To register a source build in a project's .mcp.json:

claude mcp add-json --scope project ci '{"command":"npx","args":["tsx","server.ts"],"cwd":"/absolute/path/to/ci-channel"}'

Project Structure

server.ts                  # MCP server entry point — HTTP, smee, bootstrap, reconciliation
lib/
  forge.ts                 # Forge interface definition
  forges/
    github.ts              # GitHub Actions forge implementation
    gitlab.ts              # GitLab CI forge implementation
    gitea.ts               # Gitea Actions forge implementation
  config.ts                # Configuration loader (CLI args + env vars + .env file)
  bootstrap.ts             # First-run auto-provisioning (secret, smee, notification)
  handler.ts               # Webhook handler pipeline (validate → dedup → filter → notify)
  webhook.ts               # WebhookEvent type, deduplication, filtering
  notify.ts                # Notification formatting and sanitization
  reconcile.ts             # Startup reconciliation orchestration
tests/
  forges/
    gitlab.test.ts         # GitLab forge unit tests
    gitea.test.ts          # Gitea forge unit tests
  webhook.test.ts          # GitHub forge + shared webhook tests
  notify.test.ts           # Sanitization, formatting
  config.test.ts           # Config loading, CLI args, precedence
  bootstrap.test.ts        # Auto-provisioning with injected deps
  reconcile.test.ts        # Reconciliation, job enrichment
  integration.test.ts      # GitHub HTTP pipeline end-to-end
  integration-gitlab.test.ts  # GitLab HTTP pipeline end-to-end
  integration-gitea.test.ts   # Gitea HTTP pipeline end-to-end
  stdio-lifecycle.test.ts  # MCP stdio stability regression test
  fixtures/                # Sample webhook payloads per forge

Contributing

This is a Codev project and follows the Codev methodology for AI-assisted development. The preferred way to contribute is via PRs generated with Codev — three documents in addition to the code changes.
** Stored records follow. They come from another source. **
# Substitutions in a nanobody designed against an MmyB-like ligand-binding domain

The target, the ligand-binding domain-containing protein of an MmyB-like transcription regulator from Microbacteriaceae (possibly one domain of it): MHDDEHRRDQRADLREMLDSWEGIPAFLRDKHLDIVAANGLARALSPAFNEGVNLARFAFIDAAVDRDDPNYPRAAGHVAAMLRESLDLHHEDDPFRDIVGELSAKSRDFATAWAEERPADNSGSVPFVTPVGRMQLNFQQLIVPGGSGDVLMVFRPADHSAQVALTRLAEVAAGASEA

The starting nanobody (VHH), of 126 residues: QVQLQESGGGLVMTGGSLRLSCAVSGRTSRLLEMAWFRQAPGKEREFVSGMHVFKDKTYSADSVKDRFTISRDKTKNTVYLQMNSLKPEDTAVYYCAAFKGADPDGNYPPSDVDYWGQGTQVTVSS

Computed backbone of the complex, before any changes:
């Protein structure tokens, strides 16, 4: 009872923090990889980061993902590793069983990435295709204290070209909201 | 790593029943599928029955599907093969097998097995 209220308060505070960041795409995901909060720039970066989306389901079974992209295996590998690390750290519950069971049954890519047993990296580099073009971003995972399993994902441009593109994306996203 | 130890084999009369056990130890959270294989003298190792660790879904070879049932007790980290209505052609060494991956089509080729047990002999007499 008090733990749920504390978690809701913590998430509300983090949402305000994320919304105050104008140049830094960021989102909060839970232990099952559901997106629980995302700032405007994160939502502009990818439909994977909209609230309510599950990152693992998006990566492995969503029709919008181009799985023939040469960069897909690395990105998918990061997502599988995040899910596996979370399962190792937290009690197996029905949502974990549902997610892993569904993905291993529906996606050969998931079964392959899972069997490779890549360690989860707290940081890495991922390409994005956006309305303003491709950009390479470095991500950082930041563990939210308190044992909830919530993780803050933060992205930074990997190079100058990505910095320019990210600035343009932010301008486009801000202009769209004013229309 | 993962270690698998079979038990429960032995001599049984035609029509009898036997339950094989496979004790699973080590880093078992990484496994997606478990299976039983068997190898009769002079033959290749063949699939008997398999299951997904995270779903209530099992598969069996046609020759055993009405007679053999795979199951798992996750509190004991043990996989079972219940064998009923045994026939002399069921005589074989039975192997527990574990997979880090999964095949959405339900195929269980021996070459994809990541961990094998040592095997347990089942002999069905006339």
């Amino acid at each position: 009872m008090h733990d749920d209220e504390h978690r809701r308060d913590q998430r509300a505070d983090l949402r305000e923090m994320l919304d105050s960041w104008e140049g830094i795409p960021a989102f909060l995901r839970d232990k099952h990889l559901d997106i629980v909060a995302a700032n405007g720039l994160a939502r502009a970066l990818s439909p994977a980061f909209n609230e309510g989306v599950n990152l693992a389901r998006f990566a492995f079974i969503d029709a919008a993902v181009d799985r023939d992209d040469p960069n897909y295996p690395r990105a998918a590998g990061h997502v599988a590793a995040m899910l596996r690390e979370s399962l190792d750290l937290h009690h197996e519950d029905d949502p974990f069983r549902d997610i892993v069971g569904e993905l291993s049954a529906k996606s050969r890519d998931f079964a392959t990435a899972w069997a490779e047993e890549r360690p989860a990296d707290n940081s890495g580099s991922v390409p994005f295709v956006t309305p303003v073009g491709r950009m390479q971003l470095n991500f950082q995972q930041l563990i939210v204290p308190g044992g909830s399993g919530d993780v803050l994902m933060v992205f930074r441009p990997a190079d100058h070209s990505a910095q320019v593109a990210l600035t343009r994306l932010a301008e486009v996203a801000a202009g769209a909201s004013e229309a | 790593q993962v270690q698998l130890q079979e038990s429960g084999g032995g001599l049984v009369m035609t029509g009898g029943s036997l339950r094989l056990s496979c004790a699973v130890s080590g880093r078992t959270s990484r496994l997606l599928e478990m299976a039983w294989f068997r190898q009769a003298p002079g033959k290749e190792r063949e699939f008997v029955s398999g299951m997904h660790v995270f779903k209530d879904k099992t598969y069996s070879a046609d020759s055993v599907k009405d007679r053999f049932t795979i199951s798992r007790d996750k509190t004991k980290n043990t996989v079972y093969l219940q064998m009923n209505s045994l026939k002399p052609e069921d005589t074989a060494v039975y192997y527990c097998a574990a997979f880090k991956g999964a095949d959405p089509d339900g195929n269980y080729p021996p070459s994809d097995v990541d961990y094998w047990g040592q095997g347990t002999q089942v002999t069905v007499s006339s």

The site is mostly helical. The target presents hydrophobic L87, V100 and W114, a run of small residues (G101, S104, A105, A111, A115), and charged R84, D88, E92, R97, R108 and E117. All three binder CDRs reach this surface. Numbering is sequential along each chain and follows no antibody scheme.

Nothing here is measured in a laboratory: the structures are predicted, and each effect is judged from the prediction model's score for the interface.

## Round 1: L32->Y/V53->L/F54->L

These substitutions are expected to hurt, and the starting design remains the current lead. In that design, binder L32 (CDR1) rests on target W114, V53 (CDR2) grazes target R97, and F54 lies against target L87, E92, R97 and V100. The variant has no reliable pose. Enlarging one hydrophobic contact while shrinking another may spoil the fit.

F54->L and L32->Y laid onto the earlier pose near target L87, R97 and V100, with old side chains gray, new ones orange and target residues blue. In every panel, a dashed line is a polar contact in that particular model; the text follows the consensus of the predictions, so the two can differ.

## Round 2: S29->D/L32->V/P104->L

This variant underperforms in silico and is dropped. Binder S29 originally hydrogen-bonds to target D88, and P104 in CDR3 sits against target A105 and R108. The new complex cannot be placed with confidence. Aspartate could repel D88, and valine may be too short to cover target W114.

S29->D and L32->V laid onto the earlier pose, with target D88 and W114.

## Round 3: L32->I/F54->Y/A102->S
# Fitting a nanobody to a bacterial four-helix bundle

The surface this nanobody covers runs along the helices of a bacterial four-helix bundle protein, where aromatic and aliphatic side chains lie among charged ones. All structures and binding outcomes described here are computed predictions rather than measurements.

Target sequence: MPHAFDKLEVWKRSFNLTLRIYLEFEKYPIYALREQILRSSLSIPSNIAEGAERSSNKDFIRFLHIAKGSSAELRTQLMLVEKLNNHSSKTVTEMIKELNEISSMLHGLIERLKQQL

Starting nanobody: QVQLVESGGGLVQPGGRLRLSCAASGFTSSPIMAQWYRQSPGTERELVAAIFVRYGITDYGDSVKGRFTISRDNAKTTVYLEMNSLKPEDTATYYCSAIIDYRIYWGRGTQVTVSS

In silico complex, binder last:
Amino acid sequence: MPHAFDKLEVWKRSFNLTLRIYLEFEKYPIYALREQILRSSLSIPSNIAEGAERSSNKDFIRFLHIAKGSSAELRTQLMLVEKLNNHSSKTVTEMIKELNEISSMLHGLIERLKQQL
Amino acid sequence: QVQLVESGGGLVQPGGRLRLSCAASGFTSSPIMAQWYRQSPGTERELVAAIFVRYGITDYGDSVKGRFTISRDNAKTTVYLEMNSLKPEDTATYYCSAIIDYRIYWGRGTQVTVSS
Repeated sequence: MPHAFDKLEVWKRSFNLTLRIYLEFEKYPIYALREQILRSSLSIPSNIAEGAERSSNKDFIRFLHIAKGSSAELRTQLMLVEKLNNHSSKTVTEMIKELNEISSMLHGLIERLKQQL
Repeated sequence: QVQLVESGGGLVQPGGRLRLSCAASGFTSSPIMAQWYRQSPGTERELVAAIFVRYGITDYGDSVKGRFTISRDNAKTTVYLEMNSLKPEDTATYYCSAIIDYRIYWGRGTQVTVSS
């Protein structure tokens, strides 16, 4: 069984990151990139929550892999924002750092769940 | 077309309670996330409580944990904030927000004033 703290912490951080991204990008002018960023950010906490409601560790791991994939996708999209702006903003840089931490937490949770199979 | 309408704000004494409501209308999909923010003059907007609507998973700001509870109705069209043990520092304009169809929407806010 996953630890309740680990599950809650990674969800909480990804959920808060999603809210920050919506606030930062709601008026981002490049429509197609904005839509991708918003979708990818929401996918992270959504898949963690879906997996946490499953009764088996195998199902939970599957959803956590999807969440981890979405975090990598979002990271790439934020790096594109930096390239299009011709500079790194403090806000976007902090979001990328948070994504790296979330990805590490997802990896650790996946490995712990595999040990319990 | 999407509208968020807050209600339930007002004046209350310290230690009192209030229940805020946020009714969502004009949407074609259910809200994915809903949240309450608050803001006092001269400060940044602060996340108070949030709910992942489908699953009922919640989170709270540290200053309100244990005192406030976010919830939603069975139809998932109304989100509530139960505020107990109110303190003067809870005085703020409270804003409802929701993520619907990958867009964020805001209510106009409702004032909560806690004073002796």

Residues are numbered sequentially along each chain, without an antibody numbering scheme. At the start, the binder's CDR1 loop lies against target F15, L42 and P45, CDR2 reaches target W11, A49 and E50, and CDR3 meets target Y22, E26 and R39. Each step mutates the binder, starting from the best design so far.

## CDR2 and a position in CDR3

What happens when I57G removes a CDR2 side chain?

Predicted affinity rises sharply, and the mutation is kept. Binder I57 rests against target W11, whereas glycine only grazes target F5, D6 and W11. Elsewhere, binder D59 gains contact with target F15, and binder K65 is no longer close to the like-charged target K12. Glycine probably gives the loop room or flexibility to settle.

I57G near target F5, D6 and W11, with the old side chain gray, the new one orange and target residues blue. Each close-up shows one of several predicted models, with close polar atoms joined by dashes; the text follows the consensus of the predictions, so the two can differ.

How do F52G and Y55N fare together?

Each feature follows the three-document model:

  • Specification (codev/specs/) — What to build and why
  • Plan (codev/plans/) — How to build it, in testable phases
  • Review (codev/reviews/) — What was learned, deviations from plan

PRs that include Codev artifacts (spec, plan, review) are significantly easier to review and integrate.

The project's architectural knowledge lives in:

  • Architecture — System design, data flow, security model, component reference
  • Lessons Learned — Accumulated insights from reviews and production use

See CLAUDE.md for Claude Code-specific instructions and AGENTS.md for cross-tool AI agent compatibility (Cursor, GitHub Copilot, etc.).

License

MIT License. See LICENSE for details.